RABBITMQ_RPC_CONSUMER_MULTIPLIER
Controls how many RabbitMQ consumers are created per RPC (request/reply) subscribe queue. RPC consumers handle synchronous-style calls from the API Gateway and other services, so they typically need higher concurrency than fire-and-forget consumers.
Valid range: 1–50. Default: 10.
Recommended values (16 CPU / 32 GB RAM VM): 10–20.
When to increase:
When RPC calls time out under load due to all consumers being busy, not because of slow downstream processing.

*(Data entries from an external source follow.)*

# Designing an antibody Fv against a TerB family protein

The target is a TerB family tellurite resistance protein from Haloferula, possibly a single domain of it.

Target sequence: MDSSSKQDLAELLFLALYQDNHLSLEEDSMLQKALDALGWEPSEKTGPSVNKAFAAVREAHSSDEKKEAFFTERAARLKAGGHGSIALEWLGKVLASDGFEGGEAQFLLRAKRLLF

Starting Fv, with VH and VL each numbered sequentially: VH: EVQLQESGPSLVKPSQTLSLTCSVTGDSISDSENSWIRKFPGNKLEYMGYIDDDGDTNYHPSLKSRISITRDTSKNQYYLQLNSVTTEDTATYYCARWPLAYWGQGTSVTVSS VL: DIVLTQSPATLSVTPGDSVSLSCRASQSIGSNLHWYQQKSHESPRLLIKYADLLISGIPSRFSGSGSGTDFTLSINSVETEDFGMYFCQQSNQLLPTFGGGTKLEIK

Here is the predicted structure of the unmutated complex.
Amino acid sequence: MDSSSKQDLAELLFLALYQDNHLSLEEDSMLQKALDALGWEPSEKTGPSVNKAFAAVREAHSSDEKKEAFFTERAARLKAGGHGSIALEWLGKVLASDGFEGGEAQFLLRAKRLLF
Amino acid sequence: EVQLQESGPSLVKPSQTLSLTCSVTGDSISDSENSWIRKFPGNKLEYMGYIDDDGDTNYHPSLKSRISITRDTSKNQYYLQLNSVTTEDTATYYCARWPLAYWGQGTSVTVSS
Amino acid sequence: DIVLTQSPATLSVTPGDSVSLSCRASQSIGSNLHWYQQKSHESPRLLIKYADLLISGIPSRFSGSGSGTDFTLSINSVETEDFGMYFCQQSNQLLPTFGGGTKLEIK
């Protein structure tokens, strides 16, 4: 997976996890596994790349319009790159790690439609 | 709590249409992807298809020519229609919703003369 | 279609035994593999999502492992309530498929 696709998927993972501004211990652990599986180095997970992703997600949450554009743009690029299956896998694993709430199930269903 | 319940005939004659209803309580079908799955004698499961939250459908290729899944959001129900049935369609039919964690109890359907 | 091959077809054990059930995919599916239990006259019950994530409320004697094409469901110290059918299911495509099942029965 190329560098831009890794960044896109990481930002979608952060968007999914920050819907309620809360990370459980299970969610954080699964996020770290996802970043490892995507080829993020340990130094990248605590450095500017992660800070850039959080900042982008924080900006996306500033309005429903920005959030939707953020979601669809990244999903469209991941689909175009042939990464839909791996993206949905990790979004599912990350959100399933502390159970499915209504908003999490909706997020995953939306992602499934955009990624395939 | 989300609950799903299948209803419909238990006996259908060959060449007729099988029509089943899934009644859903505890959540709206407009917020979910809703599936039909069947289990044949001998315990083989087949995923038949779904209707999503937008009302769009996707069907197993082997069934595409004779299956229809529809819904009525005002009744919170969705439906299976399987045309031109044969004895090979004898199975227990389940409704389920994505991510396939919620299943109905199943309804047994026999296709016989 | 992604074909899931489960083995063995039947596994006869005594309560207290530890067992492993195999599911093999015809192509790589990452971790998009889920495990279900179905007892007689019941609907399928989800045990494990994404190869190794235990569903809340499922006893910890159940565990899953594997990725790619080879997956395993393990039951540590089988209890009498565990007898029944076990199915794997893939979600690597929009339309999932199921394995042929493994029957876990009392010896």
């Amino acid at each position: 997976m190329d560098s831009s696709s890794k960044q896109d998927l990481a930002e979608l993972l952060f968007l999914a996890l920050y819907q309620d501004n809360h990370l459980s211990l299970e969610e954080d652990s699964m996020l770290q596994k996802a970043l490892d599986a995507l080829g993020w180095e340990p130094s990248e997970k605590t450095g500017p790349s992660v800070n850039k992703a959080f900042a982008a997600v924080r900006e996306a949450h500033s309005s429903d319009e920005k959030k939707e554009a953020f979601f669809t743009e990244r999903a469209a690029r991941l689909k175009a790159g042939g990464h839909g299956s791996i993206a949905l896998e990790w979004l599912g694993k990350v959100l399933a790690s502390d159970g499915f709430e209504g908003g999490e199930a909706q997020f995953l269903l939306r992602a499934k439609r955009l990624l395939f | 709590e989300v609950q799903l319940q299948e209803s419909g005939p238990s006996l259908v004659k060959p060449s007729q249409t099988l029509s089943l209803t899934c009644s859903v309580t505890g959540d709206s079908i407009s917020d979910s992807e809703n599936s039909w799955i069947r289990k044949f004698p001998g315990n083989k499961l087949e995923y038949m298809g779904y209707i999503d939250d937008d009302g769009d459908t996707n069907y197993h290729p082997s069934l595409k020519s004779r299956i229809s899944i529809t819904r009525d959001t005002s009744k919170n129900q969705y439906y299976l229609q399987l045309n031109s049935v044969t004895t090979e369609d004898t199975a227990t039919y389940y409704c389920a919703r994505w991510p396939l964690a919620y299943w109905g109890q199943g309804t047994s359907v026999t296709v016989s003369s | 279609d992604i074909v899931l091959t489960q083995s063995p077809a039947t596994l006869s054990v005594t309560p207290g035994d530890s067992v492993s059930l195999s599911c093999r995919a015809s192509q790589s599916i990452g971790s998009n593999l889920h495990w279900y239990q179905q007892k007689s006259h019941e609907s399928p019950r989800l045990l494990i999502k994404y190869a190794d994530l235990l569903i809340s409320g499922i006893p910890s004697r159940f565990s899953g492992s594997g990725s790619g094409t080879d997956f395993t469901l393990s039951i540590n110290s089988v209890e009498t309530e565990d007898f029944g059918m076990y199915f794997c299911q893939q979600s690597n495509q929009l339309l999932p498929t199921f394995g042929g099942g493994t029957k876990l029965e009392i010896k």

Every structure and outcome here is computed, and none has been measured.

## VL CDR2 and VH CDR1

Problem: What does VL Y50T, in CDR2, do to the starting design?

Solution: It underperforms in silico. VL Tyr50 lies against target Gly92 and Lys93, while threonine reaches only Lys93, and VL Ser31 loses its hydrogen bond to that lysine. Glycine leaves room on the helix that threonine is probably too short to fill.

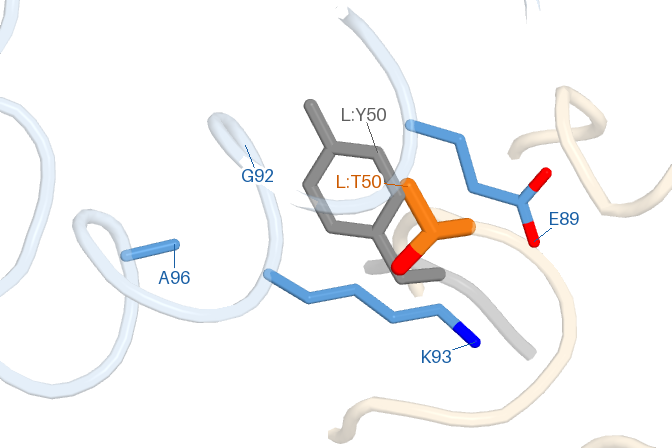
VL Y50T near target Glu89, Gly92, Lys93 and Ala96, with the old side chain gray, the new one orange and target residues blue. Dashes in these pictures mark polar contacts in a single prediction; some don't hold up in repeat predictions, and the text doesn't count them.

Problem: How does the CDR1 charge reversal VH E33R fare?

Check RabbitMQ management for consumer utilization on RPC queues before raising this
RABBITMQ_CONNECTION_CONSUMER_CONCURRENCY
Sets ConsumerDispatchConcurrency on the RabbitMQ connection, which controls the maximum number of messages the client dispatches concurrently to consume callbacks on a single connection. This is a connection-level cap — it limits the total in-flight message processing across ALL channels and consumers on the connection.
Default: 50.
When to increase:
When the service has many queues/consumers (especially after raising ConsumerMultiplier or RpcConsumerMultiplier) and you observe that throughput plateaus while CPU is not used at full capacity. A low concurrency cap starves consumers even when there are messages ready.
Recommended values (16 CPU / 32 GB RAM VM): 50–100.